There were two Buddhist doctors looking after her, they were checking and she was clinically dead 15 times but kept coming back again and again as if to see what use could yet be made of this body. It was not pleasant for her, so the sixteenth time I sent her off with phowa to the Pure Lands. We shared the work. Hanna took more intellectual part, the Tibetan part, the cultural part and the learned part. And actually the last half year of her life she should have been running the Karmapa International Buddhist Institute in New Deli (KIBI), a centre for really deep Buddhist studies. Now other friends are taking over this aspect of the teaching, and it is an important point. In this respect the most significant and the deepest work today happens in Spain in the Institute for Tibetan and Asian Studies (ITAS), where several professors from Canterbury and other universities of England and Germany, as well as scholars from other countries, are leading advanced research into the profound meanings of the texts.

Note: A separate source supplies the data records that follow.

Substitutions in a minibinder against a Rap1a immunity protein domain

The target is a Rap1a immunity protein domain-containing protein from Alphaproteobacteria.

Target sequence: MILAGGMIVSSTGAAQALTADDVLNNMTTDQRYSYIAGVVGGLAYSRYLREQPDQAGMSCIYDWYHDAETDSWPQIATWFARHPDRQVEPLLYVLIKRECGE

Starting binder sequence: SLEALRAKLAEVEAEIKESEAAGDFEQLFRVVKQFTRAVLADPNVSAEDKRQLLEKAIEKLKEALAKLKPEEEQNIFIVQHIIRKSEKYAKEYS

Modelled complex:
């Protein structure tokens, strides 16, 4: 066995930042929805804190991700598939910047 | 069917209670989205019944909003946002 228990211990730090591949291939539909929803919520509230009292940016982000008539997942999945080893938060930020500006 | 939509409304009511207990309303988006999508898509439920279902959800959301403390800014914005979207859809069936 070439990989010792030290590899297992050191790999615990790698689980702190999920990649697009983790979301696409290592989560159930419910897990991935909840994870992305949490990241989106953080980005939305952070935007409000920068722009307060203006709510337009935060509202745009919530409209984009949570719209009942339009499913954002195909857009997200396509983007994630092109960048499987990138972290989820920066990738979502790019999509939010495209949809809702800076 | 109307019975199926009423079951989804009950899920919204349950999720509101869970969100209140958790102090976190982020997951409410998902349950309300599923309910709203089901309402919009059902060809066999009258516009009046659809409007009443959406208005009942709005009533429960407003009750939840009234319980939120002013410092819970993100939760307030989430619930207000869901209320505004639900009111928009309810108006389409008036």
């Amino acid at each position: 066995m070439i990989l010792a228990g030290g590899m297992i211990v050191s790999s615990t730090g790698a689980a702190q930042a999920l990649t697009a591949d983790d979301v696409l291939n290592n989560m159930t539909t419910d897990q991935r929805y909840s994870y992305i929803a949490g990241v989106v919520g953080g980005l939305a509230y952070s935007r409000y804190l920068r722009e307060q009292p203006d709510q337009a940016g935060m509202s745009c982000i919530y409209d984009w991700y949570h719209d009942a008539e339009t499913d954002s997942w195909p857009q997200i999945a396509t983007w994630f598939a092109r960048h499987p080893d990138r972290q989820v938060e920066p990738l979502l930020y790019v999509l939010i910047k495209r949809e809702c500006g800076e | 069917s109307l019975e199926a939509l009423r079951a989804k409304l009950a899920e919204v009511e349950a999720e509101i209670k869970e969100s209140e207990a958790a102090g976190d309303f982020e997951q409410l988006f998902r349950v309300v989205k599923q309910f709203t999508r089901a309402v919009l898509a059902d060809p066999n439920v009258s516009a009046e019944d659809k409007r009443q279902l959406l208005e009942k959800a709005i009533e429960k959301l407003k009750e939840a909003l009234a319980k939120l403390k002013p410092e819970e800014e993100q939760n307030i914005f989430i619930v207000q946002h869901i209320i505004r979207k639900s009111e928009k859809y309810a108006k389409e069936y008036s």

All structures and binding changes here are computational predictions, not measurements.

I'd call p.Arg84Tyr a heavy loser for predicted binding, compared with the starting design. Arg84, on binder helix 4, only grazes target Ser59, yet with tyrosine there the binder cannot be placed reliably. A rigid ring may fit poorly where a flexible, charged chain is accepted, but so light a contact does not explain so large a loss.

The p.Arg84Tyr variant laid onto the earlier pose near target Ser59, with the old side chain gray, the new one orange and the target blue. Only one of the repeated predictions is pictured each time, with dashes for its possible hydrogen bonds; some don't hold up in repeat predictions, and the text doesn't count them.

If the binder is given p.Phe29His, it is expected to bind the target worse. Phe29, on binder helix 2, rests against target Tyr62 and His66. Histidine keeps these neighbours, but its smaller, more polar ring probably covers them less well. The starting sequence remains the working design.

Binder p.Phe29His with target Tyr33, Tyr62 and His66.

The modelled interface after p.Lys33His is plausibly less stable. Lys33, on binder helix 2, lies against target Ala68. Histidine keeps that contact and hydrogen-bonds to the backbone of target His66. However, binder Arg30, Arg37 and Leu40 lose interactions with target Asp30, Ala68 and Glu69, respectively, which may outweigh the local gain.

They are Burkhard Scherer, Jim Rheingans, Vladislav Ermolin and others. So, philosophy is one aspect of Tibetan Buddhism. And the other one is actually working with mind, in a direct way through the Diamond Way meditations. And there I have asked 200 close personal friends with whom I have been together for 10 years or more to work as travelling teachers and that is what they do, criss-crossing the world, visiting all of our 600 centres. Amongst the travelling teachers Russia is represented very well. For example, there is Lena Leontieva, who goes all over the world giving Russia a very good name and many others.

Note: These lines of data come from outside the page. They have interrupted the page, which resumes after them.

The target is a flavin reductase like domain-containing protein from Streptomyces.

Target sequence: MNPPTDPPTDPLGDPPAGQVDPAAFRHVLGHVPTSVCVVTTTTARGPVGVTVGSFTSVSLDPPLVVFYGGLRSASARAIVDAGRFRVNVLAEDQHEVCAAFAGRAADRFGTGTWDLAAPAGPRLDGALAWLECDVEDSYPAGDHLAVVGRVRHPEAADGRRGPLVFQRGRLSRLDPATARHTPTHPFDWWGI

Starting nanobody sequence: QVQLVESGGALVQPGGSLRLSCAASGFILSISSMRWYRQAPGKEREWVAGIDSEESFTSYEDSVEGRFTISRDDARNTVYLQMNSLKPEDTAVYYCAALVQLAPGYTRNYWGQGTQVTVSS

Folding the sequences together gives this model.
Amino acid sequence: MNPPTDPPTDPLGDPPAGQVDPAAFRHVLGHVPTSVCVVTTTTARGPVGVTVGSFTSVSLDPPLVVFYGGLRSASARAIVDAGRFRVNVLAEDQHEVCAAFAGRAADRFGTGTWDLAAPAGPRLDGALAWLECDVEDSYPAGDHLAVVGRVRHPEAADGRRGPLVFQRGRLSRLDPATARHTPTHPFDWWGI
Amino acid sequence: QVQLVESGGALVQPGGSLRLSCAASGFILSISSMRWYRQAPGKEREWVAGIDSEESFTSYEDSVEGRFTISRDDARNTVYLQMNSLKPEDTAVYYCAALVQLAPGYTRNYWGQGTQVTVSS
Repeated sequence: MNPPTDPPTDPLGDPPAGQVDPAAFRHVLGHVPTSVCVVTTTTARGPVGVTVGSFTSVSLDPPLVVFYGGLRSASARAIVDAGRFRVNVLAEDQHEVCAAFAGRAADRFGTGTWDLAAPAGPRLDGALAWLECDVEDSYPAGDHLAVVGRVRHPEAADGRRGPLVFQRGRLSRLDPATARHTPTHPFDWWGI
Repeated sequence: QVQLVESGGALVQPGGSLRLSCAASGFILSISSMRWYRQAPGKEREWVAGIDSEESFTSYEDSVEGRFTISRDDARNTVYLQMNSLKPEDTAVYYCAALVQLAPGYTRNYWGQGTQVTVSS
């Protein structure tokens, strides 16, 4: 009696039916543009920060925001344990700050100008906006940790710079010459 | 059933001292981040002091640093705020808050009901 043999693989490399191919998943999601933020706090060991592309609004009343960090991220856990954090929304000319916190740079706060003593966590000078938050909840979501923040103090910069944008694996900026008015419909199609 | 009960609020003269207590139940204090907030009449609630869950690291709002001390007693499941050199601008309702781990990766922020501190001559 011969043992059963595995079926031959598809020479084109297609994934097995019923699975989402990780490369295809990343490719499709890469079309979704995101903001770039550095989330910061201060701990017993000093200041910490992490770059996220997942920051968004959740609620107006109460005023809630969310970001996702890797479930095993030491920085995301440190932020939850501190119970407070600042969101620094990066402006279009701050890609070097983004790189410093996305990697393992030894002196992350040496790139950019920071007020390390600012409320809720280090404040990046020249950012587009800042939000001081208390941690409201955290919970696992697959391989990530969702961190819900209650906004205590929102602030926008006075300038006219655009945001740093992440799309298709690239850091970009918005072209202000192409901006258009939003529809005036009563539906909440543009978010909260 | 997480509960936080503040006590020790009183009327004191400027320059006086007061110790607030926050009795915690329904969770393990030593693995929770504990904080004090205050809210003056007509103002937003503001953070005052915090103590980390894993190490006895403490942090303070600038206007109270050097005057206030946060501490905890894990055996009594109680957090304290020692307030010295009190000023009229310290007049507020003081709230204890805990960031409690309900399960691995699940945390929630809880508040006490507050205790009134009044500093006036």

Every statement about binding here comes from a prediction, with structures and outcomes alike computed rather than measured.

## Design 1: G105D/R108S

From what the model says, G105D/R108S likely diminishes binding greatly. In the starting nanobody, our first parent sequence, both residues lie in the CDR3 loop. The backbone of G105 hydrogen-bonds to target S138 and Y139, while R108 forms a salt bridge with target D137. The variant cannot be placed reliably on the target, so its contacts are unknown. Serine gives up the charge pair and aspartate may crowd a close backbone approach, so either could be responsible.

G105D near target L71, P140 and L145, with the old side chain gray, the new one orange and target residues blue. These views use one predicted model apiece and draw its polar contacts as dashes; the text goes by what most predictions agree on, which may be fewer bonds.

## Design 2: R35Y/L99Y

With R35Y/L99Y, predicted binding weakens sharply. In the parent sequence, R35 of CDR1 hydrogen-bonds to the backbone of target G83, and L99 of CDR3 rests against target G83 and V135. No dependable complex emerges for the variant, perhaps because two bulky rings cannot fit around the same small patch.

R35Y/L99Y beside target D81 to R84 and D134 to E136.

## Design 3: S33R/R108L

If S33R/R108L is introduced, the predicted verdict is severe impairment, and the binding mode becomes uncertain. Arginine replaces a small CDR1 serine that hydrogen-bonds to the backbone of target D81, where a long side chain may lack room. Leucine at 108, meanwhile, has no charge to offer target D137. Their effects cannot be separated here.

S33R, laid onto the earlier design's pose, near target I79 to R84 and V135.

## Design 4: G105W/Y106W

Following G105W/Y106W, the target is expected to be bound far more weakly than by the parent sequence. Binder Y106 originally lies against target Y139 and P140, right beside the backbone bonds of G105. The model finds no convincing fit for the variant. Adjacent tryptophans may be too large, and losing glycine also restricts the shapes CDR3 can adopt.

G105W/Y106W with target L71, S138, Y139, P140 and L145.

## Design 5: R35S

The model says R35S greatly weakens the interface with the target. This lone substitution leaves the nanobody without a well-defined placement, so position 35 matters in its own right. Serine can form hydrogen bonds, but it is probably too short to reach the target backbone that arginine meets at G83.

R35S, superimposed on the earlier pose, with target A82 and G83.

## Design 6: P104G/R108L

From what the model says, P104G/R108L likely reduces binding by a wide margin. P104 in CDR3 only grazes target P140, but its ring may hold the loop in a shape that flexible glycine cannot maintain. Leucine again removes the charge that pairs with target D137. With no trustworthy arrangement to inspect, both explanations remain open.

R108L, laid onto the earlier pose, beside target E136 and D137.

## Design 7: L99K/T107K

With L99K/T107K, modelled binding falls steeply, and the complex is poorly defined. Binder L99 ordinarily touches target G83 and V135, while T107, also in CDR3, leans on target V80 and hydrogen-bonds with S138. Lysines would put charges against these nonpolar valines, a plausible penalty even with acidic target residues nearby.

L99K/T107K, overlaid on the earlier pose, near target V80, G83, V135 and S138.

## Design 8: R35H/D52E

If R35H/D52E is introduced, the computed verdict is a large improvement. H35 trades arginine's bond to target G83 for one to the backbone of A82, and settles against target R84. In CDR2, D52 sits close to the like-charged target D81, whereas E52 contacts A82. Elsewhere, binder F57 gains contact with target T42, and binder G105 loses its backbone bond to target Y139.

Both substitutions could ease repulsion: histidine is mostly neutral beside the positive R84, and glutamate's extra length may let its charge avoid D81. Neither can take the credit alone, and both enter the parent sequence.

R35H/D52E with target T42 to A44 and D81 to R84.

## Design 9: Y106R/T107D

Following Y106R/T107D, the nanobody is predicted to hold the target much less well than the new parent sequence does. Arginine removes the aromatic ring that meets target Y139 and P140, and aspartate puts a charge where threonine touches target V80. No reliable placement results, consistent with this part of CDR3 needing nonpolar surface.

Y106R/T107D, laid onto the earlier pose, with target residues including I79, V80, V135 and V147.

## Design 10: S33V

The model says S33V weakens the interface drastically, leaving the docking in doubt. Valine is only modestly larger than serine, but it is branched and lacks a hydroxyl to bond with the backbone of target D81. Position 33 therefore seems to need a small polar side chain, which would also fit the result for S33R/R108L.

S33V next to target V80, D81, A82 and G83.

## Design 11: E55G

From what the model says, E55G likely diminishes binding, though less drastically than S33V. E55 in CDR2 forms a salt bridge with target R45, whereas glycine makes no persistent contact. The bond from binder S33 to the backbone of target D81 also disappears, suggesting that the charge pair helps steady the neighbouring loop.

So there is free giving and taking across all the borders. In this audience there are probably a dozen of those teachers, but without getting into names, I would like to reiterate that Russia is well represented. When Hannah and I came back from the Himalayas in 1972 and started establishing meditation centres, after three years of learning from the lamas and doing the Nöndro (preliminary practices) and a few other things, I sometimes wrote 70 postcards a day to make sure to get the information out everywhere, and on Sundays when it was cheap and there was a family tariff I also used the telephone. But we would never have managed to keep things together like that, were it not for several factors. The first reason we are growing so well is that there are more educated idealistic people today than ever before. And the second reason is the new technologies. The Internet is an incredible thing. We use both audio and video streaming quite a lot.

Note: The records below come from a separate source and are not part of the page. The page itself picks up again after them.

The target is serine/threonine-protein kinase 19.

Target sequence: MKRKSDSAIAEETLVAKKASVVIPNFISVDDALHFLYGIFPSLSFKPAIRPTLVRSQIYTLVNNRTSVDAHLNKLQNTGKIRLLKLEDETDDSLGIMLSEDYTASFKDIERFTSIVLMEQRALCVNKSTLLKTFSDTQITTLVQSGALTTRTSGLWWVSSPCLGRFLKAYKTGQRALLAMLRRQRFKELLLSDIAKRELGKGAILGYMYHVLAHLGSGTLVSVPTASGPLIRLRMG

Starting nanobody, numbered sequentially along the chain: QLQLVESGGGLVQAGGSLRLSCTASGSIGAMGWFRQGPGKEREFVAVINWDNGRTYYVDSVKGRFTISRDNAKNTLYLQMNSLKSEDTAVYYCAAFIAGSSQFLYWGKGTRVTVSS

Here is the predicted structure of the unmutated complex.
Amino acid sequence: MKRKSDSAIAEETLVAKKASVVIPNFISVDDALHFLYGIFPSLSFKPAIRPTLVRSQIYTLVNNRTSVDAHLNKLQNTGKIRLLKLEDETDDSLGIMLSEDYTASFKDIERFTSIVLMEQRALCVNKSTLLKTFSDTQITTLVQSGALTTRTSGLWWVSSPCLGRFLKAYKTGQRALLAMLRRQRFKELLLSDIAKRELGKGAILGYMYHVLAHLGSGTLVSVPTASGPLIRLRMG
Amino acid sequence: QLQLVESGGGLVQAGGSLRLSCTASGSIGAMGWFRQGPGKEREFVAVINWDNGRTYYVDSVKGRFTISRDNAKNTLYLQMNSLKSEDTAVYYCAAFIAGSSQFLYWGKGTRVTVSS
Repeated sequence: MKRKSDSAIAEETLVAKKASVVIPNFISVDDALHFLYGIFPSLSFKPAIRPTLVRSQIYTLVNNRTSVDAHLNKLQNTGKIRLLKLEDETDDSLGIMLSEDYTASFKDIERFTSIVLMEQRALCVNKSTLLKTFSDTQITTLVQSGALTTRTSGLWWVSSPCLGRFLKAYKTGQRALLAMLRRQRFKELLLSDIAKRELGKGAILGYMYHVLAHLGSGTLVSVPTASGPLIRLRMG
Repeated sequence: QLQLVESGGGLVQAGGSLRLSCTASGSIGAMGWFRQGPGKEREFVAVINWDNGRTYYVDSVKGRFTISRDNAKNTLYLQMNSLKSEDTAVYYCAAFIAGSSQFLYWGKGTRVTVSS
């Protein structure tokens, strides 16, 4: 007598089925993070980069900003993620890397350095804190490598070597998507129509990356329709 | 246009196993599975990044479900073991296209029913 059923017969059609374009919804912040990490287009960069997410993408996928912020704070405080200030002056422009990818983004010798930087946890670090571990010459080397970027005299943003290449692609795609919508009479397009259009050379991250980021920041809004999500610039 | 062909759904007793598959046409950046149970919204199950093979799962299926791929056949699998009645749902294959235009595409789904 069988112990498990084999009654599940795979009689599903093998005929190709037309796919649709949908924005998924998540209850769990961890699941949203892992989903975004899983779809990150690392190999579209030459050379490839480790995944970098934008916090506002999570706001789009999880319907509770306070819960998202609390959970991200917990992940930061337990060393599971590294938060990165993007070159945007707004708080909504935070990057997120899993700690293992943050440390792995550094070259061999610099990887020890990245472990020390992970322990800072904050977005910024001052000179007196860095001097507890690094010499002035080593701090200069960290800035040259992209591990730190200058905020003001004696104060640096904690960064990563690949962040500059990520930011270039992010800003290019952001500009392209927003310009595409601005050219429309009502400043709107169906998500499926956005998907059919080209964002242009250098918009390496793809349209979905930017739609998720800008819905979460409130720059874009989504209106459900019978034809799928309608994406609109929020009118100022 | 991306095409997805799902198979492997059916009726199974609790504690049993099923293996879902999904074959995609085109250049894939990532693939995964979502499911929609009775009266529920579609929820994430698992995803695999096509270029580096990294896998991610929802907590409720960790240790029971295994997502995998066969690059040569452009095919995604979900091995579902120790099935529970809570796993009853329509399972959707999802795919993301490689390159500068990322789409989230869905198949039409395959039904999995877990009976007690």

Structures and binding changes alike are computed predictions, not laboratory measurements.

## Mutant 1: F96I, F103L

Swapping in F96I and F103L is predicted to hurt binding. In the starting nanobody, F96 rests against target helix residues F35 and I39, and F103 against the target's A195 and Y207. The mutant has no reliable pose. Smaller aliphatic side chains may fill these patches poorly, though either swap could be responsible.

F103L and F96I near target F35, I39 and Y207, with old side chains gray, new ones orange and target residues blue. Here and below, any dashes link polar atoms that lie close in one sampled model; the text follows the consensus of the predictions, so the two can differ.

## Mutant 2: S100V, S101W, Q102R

One year after my wife’s death, when I gave a talk about her in our Europe Centre, 1400 computers were attached to that channel, and nowadays every evening three or four hundred computers from around the world get connected to streamed lectures and courses. So, there is the idealism of the upcoming educated generation, modern technology and the teachings based on the highest view. This three things came together and I think we are benefiting a few people.